* [What to work on]
Even where a line looks wrong, copy it exactly and include every entry.

(Recorded data)
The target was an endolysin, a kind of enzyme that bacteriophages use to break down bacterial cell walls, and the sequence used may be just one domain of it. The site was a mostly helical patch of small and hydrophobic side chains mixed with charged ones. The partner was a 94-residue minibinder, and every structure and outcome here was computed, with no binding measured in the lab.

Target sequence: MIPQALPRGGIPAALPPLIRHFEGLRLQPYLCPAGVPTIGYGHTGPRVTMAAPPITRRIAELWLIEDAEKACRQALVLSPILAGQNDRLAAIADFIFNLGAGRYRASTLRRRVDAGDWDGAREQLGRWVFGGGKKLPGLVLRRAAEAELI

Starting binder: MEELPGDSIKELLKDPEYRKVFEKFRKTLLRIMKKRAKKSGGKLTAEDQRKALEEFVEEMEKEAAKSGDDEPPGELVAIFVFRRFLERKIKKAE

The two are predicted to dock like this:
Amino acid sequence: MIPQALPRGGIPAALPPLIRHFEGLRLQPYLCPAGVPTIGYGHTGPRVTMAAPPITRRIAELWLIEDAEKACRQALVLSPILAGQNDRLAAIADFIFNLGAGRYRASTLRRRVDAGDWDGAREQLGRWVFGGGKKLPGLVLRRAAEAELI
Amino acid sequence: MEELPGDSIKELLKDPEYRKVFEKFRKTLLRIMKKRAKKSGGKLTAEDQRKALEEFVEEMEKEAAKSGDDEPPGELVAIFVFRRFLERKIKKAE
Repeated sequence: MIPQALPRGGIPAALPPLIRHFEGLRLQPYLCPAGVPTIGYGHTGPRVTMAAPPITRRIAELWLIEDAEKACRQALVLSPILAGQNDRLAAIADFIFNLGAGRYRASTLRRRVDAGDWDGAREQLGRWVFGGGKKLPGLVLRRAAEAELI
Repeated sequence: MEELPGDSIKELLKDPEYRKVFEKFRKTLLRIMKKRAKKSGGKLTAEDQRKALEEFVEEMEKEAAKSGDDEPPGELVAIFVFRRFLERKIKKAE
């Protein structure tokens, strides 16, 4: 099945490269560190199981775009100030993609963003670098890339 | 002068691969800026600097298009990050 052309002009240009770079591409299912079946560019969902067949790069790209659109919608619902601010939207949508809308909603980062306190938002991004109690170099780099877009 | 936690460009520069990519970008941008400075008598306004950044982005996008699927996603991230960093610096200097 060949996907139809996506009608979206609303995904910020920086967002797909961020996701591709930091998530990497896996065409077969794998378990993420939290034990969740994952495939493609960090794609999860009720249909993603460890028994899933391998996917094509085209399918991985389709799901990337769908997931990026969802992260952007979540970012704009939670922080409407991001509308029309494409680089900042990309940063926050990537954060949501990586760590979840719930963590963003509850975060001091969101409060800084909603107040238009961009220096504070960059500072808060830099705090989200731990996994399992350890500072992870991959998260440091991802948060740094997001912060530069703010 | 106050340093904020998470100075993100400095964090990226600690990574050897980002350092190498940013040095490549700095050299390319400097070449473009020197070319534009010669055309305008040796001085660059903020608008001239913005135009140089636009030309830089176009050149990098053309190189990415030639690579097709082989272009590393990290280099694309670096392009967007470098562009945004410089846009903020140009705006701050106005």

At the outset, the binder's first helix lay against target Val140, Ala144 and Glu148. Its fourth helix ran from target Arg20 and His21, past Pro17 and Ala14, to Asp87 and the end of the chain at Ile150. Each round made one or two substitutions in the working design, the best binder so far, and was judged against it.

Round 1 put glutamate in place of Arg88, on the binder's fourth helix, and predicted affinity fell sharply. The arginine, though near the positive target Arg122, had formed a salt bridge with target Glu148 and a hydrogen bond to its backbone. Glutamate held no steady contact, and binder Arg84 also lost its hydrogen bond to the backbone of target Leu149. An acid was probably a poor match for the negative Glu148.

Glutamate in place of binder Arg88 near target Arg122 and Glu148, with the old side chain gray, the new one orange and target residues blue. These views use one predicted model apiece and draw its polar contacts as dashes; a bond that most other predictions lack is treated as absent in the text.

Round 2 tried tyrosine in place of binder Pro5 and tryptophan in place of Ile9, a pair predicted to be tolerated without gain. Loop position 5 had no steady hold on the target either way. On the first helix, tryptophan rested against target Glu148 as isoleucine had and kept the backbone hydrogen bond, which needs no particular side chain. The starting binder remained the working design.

* [Result]
The target was an endolysin, a kind of enzyme that bacteriophages use to break down bacterial cell walls, and the sequence used may be just one domain of it. The site was a mostly helical patch of small and hydrophobic side chains mixed with charged ones. The partner was a 94-residue minibinder, and every structure and outcome here was computed, with no binding measured in the lab.

Target sequence: MIPQALPRGGIPAALPPLIRHFEGLRLQPYLCPAGVPTIGYGHTGPRVTMAAPPITRRIAELWLIEDAEKACRQALVLSPILAGQNDRLAAIADFIFNLGAGRYRASTLRRRVDAGDWDGAREQLGRWVFGGGKKLPGLVLRRAAEAELI

Starting binder: MEELPGDSIKELLKDPEYRKVFEKFRKTLLRIMKKRAKKSGGKLTAEDQRKALEEFVEEMEKEAAKSGDDEPPGELVAIFVFRRFLERKIKKAE

The two are predicted to dock like this:
Amino acid sequence: MIPQALPRGGIPAALPPLIRHFEGLRLQPYLCPAGVPTIGYGHTGPRVTMAAPPITRRIAELWLIEDAEKACRQALVLSPILAGQNDRLAAIADFIFNLGAGRYRASTLRRRVDAGDWDGAREQLGRWVFGGGKKLPGLVLRRAAEAELI
Amino acid sequence: MEELPGDSIKELLKDPEYRKVFEKFRKTLLRIMKKRAKKSGGKLTAEDQRKALEEFVEEMEKEAAKSGDDEPPGELVAIFVFRRFLERKIKKAE
Repeated sequence: MIPQALPRGGIPAALPPLIRHFEGLRLQPYLCPAGVPTIGYGHTGPRVTMAAPPITRRIAELWLIEDAEKACRQALVLSPILAGQNDRLAAIADFIFNLGAGRYRASTLRRRVDAGDWDGAREQLGRWVFGGGKKLPGLVLRRAAEAELI
Repeated sequence: MEELPGDSIKELLKDPEYRKVFEKFRKTLLRIMKKRAKKSGGKLTAEDQRKALEEFVEEMEKEAAKSGDDEPPGELVAIFVFRRFLERKIKKAE
């Protein structure tokens, strides 16, 4: 099945490269560190199981775009100030993609963003670098890339 | 002068691969800026600097298009990050 052309002009240009770079591409299912079946560019969902067949790069790209659109919608619902601010939207949508809308909603980062306190938002991004109690170099780099877009 | 936690460009520069990519970008941008400075008598306004950044982005996008699927996603991230960093610096200097 060949996907139809996506009608979206609303995904910020920086967002797909961020996701591709930091998530990497896996065409077969794998378990993420939290034990969740994952495939493609960090794609999860009720249909993603460890028994899933391998996917094509085209399918991985389709799901990337769908997931990026969802992260952007979540970012704009939670922080409407991001509308029309494409680089900042990309940063926050990537954060949501990586760590979840719930963590963003509850975060001091969101409060800084909603107040238009961009220096504070960059500072808060830099705090989200731990996994399992350890500072992870991959998260440091991802948060740094997001912060530069703010 | 106050340093904020998470100075993100400095964090990226600690990574050897980002350092190498940013040095490549700095050299390319400097070449473009020197070319534009010669055309305008040796001085660059903020608008001239913005135009140089636009030309830089176009050149990098053309190189990415030639690579097709082989272009590393990290280099694309670096392009967007470098562009945004410089846009903020140009705006701050106005």

At the outset, the binder's first helix lay against target Val140, Ala144 and Glu148. Its fourth helix ran from target Arg20 and His21, past Pro17 and Ala14, to Asp87 and the end of the chain at Ile150. Each round made one or two substitutions in the working design, the best binder so far, and was judged against it.

Round 1 put glutamate in place of Arg88, on the binder's fourth helix, and predicted affinity fell sharply. The arginine, though near the positive target Arg122, had formed a salt bridge with target Glu148 and a hydrogen bond to its backbone. Glutamate held no steady contact, and binder Arg84 also lost its hydrogen bond to the backbone of target Leu149. An acid was probably a poor match for the negative Glu148.

Glutamate in place of binder Arg88 near target Arg122 and Glu148, with the old side chain gray, the new one orange and target residues blue. These views use one predicted model apiece and draw its polar contacts as dashes; a bond that most other predictions lack is treated as absent in the text.

Round 2 tried tyrosine in place of binder Pro5 and tryptophan in place of Ile9, a pair predicted to be tolerated without gain. Loop position 5 had no steady hold on the target either way. On the first helix, tryptophan rested against target Glu148 as isoleucine had and kept the backbone hydrogen bond, which needs no particular side chain. The starting binder remained the working design.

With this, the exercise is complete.